Amiodarone therapy is associated with a number of serious toxicities which primarily involve the lung, heart, liver or thyroid gland. The drug is also associated with a wide array of other side effects involving the skin, eye, gastrointestinal tract and neurologic system. Drug discontinuance rates with amiodarone are closely related to its daily dose. The table summarises the cumulative incidence of adverse reactions reported in two separate meta-analyses.

Eye, lung, and liver toxicity are all potentially reversible if amiodarone is discontinued early after the development of toxicity. However, cases of permanent blindness, death from liver failure and death from respiratory failure have been rarely reported with amiodarone.

There are no adequate predictors of pulmonary toxicity, and serial lung function studies are usually not helpful. Dose and duration of treatment are no guide to risk. Clinical suspicion must remain high, especially in the elderly or those with co-existent pulmonary disease.

Amiodarone has been implicated as a cause of both hyperthyroidism and hypothyroidism. Hypothyroidism is a predictable response to the iodide load presented by amiodarone. Two types of hyperthyroidism have been reported to occur with amiodarone. Type I amiodarone-induced hyperthyroidism occurs in patients with underlying thyroid disease such as Graves disease. The iodide load in these patients accelerates thyroid hormone synthesis. Type II amiodarone-induced hyperthyroidism
occurs in patients with normal thyroids. Hyperthyroidism results from a direct toxic effect of amiodarone causing a subacute destructive thyroiditis with release of preformed thyroid hormone. Patients receiving amiodarone should have thyroid function evaluated at periodic intervals. A low TSH is indicative of hyperthyroidism, but does not distinguish between Type 1 and Type 2 hyperthyroidism. Radioactive iodine uptake may be low normal or elevated in Type 1 hyperthyroidism but is very low or
absent in Type 2 hyperthyroidism. Interleukin-6 levels are normal or moderately increased in Type 1, but markedly increased in Type 2 amiodarone-induced hyperthyroidism.

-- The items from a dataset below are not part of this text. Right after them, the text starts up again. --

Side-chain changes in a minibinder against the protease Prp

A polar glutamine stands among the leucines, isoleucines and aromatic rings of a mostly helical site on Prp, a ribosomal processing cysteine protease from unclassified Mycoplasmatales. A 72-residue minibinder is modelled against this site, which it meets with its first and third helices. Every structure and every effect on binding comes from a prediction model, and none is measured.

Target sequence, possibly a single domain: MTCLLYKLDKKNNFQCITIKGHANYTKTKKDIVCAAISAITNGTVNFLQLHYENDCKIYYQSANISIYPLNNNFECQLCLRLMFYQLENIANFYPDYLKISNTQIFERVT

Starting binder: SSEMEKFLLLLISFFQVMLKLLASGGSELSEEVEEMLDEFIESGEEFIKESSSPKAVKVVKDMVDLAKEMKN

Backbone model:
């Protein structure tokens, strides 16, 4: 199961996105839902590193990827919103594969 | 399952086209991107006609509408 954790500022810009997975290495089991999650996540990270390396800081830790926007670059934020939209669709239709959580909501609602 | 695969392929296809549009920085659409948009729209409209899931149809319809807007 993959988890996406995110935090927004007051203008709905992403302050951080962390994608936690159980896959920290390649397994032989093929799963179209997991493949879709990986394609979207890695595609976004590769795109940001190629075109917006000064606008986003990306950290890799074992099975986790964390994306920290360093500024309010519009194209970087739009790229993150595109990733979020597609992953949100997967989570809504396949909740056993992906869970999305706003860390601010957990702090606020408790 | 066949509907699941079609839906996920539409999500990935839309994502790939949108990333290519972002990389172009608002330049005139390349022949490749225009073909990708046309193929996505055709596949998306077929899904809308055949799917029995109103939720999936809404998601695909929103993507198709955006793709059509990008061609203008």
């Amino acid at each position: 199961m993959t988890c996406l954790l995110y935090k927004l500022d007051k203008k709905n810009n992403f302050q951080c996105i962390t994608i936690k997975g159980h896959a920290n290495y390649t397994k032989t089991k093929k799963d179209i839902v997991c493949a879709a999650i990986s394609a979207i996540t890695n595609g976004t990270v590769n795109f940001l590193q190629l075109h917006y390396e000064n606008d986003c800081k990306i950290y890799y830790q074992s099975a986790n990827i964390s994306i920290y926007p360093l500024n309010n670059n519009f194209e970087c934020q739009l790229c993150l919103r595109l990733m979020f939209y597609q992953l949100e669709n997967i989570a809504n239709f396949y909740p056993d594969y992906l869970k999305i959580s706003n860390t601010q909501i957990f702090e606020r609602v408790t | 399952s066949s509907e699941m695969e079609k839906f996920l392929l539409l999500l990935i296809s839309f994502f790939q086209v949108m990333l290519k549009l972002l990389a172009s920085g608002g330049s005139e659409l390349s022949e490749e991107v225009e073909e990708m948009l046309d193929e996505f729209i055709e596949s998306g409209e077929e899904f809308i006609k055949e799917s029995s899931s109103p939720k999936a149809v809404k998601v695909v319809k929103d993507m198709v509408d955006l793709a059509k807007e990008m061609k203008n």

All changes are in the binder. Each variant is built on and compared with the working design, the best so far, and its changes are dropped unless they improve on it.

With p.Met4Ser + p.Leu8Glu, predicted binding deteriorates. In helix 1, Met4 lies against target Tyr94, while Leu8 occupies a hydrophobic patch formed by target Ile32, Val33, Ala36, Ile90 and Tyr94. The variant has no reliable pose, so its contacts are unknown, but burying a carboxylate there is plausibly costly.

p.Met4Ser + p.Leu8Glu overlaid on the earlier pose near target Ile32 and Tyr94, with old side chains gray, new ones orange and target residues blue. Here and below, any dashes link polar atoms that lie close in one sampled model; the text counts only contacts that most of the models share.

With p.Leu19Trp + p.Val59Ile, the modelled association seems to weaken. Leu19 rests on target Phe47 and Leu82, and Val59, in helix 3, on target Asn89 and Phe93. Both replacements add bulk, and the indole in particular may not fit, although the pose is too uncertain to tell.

In addition, colour flow Doppler ultrasound shows an absence of vascularity in Type 2 amiodarone-induced hyperthyroidism.

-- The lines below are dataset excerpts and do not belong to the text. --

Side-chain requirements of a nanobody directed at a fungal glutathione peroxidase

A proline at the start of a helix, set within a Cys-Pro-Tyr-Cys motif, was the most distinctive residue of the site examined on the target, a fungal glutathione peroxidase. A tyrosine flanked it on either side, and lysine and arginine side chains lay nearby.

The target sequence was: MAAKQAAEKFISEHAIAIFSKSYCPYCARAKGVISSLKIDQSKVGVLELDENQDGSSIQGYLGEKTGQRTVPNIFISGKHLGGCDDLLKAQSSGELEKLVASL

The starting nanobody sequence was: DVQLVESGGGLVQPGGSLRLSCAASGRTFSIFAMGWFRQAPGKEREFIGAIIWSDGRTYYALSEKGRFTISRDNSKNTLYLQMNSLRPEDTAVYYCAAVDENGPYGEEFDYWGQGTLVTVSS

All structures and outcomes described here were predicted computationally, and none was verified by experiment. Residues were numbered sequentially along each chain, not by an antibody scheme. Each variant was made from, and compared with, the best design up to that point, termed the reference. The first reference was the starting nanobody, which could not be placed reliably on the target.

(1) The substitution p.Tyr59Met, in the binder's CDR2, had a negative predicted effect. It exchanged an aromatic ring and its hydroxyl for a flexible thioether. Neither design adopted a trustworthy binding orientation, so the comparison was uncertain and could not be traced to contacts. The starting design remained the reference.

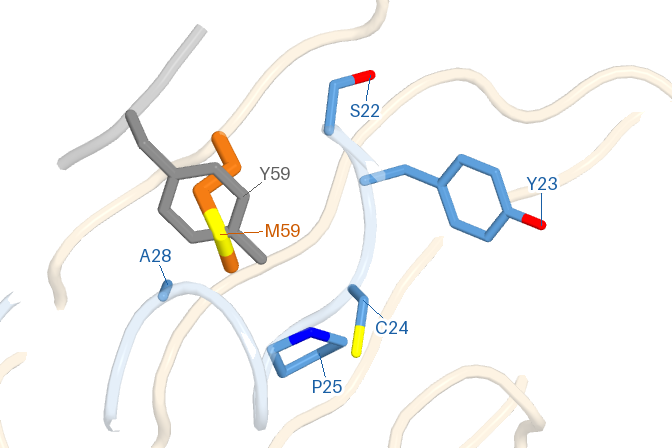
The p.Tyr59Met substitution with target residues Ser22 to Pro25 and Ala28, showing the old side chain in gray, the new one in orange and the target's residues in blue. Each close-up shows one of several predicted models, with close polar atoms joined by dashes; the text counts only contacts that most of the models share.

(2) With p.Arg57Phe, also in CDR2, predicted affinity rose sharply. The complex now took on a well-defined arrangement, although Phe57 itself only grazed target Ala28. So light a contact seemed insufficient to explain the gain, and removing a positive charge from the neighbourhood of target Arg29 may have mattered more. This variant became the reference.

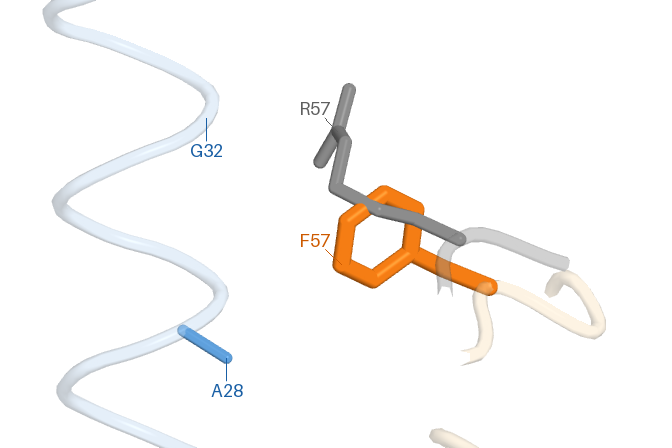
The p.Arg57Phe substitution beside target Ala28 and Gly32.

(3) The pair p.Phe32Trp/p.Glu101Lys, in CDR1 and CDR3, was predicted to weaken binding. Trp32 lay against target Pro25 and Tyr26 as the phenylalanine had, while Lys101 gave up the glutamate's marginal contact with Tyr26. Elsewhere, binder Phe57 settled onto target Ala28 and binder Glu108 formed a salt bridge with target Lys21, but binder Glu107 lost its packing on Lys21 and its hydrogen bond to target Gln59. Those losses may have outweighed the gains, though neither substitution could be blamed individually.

Amiodarone-induced hypothyroidism is characterised by an elevated TSH. Treatment of amiodarone-induced hypothyroidism is indicated if the free T4 is low or low normal and the TSH is greater than 20 microIU/ml.

As a complication of therapy, hyperthyroidism is more common where dietary iodine intake is low, whilst the reverse is true in areas of high intake.4 In patients with hyperthyroidism in whom amiodarone therapy is still warranted, thought should be given to concomitant treatment with carbimazole.